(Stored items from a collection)
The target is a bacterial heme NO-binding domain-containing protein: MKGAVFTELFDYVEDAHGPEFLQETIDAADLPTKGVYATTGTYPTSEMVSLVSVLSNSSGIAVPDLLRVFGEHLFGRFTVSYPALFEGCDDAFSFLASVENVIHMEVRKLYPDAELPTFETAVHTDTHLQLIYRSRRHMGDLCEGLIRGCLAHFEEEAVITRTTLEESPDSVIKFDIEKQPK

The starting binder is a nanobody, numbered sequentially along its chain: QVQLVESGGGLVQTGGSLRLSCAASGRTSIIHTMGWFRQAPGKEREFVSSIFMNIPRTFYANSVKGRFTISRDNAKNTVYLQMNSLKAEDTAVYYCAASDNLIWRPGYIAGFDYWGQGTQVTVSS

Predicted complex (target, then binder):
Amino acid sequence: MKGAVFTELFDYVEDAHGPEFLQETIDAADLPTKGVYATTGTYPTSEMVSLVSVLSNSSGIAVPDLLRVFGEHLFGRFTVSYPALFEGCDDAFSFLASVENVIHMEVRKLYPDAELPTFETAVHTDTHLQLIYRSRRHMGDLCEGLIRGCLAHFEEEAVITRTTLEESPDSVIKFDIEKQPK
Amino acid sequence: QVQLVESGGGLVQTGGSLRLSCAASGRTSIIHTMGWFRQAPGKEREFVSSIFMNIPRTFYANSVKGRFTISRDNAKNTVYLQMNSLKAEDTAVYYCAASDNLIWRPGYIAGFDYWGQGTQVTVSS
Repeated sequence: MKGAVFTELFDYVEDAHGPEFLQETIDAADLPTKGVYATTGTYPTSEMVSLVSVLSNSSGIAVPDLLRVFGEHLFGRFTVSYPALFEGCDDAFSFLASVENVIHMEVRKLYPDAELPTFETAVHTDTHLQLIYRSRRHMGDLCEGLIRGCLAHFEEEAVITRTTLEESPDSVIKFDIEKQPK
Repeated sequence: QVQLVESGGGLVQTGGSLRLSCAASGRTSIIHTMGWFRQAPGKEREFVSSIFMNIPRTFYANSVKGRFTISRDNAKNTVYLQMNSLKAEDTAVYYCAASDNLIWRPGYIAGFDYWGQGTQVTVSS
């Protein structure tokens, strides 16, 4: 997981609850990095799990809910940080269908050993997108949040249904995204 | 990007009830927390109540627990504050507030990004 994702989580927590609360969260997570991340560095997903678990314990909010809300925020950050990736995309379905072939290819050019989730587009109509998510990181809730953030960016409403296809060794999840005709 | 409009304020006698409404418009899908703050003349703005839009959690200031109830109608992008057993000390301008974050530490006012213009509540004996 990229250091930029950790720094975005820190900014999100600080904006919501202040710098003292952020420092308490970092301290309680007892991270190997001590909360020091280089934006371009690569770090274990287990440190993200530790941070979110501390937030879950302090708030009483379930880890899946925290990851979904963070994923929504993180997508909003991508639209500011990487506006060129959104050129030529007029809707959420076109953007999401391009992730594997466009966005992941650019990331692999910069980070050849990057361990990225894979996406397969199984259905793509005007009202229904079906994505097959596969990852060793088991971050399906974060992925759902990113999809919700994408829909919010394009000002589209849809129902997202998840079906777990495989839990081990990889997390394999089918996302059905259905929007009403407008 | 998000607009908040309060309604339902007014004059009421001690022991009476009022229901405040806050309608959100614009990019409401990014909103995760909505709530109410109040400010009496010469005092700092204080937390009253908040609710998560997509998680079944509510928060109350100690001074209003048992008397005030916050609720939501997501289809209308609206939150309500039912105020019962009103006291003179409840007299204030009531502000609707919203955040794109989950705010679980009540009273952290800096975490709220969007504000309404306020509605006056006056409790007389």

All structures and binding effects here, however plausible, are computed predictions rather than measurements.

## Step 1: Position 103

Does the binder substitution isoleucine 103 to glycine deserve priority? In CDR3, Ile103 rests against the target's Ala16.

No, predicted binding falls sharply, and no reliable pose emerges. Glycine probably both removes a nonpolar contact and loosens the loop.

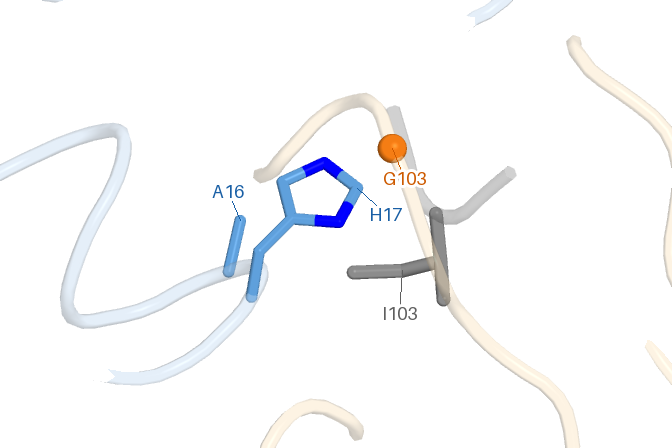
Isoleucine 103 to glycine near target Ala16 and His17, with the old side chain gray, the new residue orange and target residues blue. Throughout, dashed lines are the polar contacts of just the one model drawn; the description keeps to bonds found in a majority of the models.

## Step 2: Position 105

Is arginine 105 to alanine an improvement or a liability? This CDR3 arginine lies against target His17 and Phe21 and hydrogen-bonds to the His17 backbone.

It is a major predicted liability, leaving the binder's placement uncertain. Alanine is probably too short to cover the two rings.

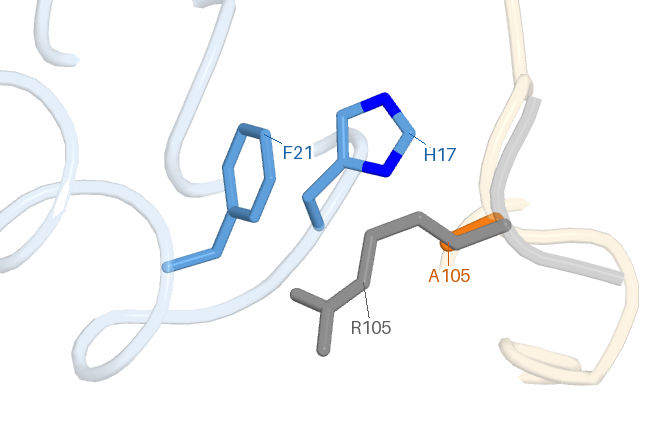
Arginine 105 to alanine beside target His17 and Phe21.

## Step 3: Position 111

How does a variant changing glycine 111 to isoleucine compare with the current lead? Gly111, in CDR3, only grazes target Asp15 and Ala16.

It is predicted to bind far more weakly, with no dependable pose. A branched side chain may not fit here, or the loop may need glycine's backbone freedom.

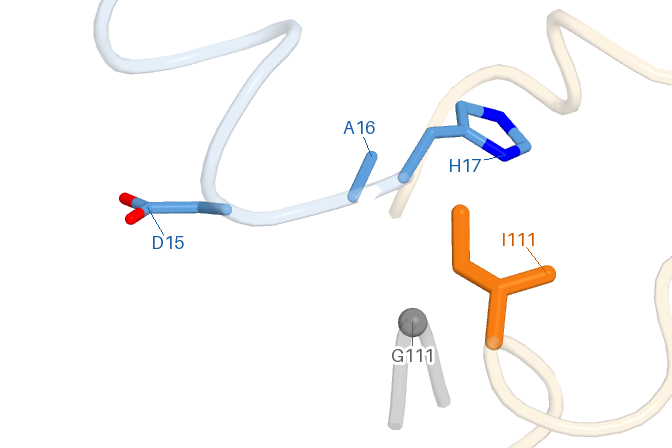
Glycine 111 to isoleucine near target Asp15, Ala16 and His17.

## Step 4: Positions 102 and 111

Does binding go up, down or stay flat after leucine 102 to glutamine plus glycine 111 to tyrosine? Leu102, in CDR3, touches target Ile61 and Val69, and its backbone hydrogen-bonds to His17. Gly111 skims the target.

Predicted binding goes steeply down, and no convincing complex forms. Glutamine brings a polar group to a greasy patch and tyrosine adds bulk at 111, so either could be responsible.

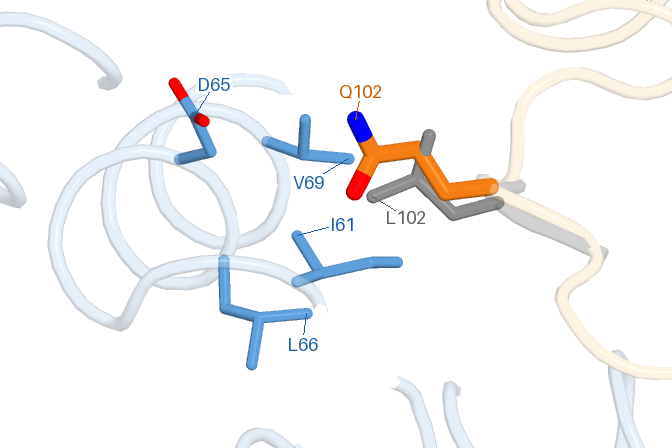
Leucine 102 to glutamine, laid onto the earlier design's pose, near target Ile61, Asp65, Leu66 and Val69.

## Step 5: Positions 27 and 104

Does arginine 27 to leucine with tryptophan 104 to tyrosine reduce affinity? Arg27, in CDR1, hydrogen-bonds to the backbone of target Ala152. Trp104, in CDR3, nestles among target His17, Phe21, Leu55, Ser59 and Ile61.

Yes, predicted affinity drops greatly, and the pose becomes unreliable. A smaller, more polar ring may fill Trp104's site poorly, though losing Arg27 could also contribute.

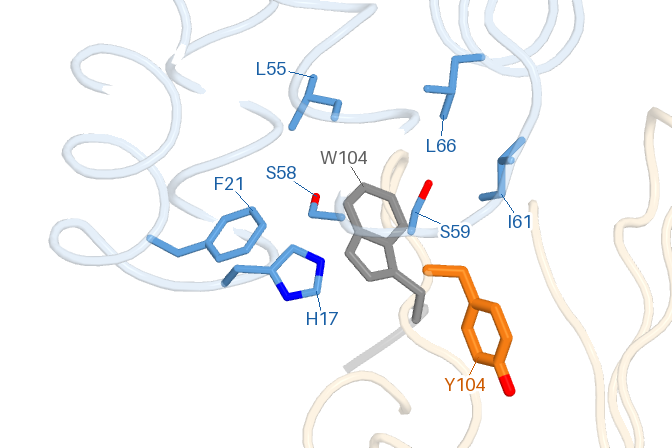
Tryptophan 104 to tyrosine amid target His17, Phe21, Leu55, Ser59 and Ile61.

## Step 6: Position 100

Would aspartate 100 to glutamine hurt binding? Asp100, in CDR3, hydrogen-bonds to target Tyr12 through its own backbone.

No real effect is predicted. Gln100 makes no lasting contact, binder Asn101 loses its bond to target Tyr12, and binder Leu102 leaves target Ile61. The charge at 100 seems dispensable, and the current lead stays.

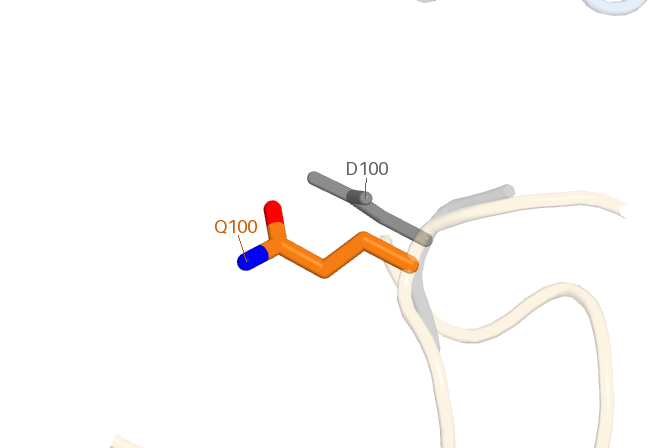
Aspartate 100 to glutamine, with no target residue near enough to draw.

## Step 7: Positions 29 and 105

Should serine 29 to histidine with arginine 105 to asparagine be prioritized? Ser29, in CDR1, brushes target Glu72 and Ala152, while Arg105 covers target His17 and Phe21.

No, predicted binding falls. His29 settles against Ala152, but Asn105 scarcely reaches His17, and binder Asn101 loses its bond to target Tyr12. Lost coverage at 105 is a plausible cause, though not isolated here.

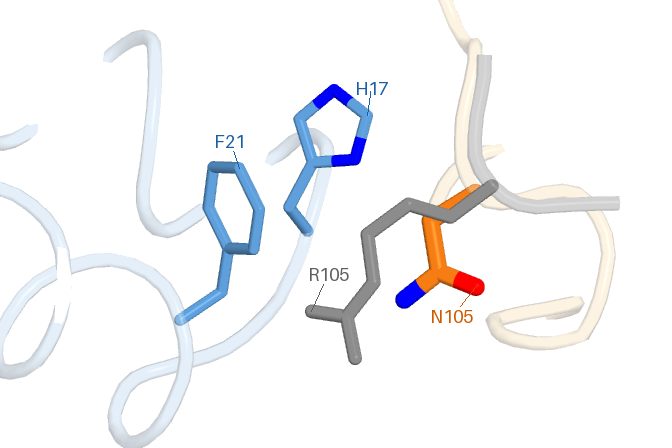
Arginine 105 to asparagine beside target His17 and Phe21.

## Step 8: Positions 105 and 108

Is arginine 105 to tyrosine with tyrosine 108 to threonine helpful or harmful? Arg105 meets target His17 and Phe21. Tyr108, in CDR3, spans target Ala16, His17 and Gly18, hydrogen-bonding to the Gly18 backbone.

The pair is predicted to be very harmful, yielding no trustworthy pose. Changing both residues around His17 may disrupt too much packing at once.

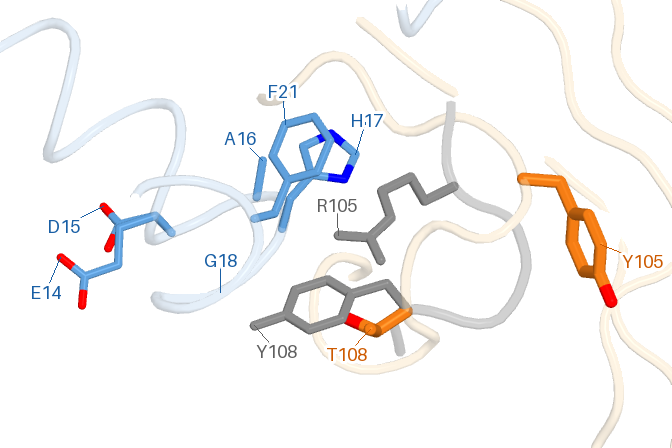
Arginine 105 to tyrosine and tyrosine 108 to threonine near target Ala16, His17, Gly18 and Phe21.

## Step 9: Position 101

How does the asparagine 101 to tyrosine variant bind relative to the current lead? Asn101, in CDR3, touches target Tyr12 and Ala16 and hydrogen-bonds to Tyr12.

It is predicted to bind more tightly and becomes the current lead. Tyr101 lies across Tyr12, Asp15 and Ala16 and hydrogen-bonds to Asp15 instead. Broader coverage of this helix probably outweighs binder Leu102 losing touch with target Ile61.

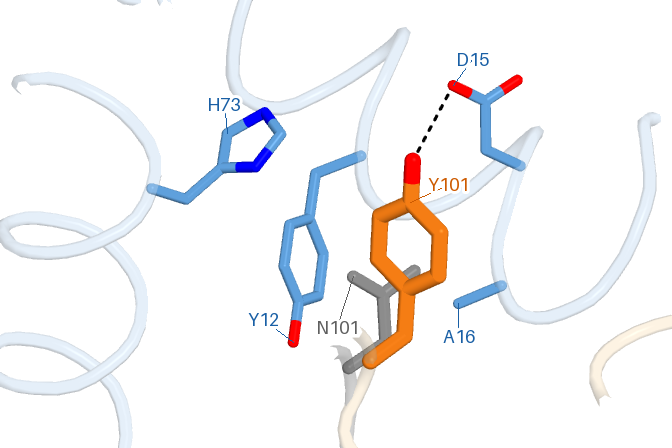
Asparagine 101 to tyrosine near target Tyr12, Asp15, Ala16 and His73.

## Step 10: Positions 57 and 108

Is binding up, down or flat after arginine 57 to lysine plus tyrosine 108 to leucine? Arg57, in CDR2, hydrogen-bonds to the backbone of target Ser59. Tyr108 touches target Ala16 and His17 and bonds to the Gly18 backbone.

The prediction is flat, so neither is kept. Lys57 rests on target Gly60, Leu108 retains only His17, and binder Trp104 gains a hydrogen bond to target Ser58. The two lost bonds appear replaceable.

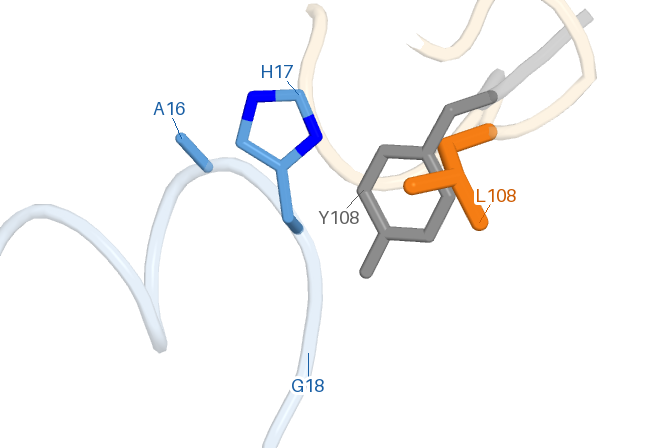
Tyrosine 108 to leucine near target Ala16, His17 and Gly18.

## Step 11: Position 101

◆ **Brief**
Whatever pictures the records hold, omit them; give again exactly the lines from the one containing "## Step 6: Position 100" through the one containing "## Step 7: Positions 29 and 105".

◆ **Your response**
## Step 6: Position 100

Would aspartate 100 to glutamine hurt binding? Asp100, in CDR3, hydrogen-bonds to target Tyr12 through its own backbone.

No real effect is predicted. Gln100 makes no lasting contact, binder Asn101 loses its bond to target Tyr12, and binder Leu102 leaves target Ile61. The charge at 100 seems dispensable, and the current lead stays.

Aspartate 100 to glutamine, with no target residue near enough to draw.

## Step 7: Positions 29 and 105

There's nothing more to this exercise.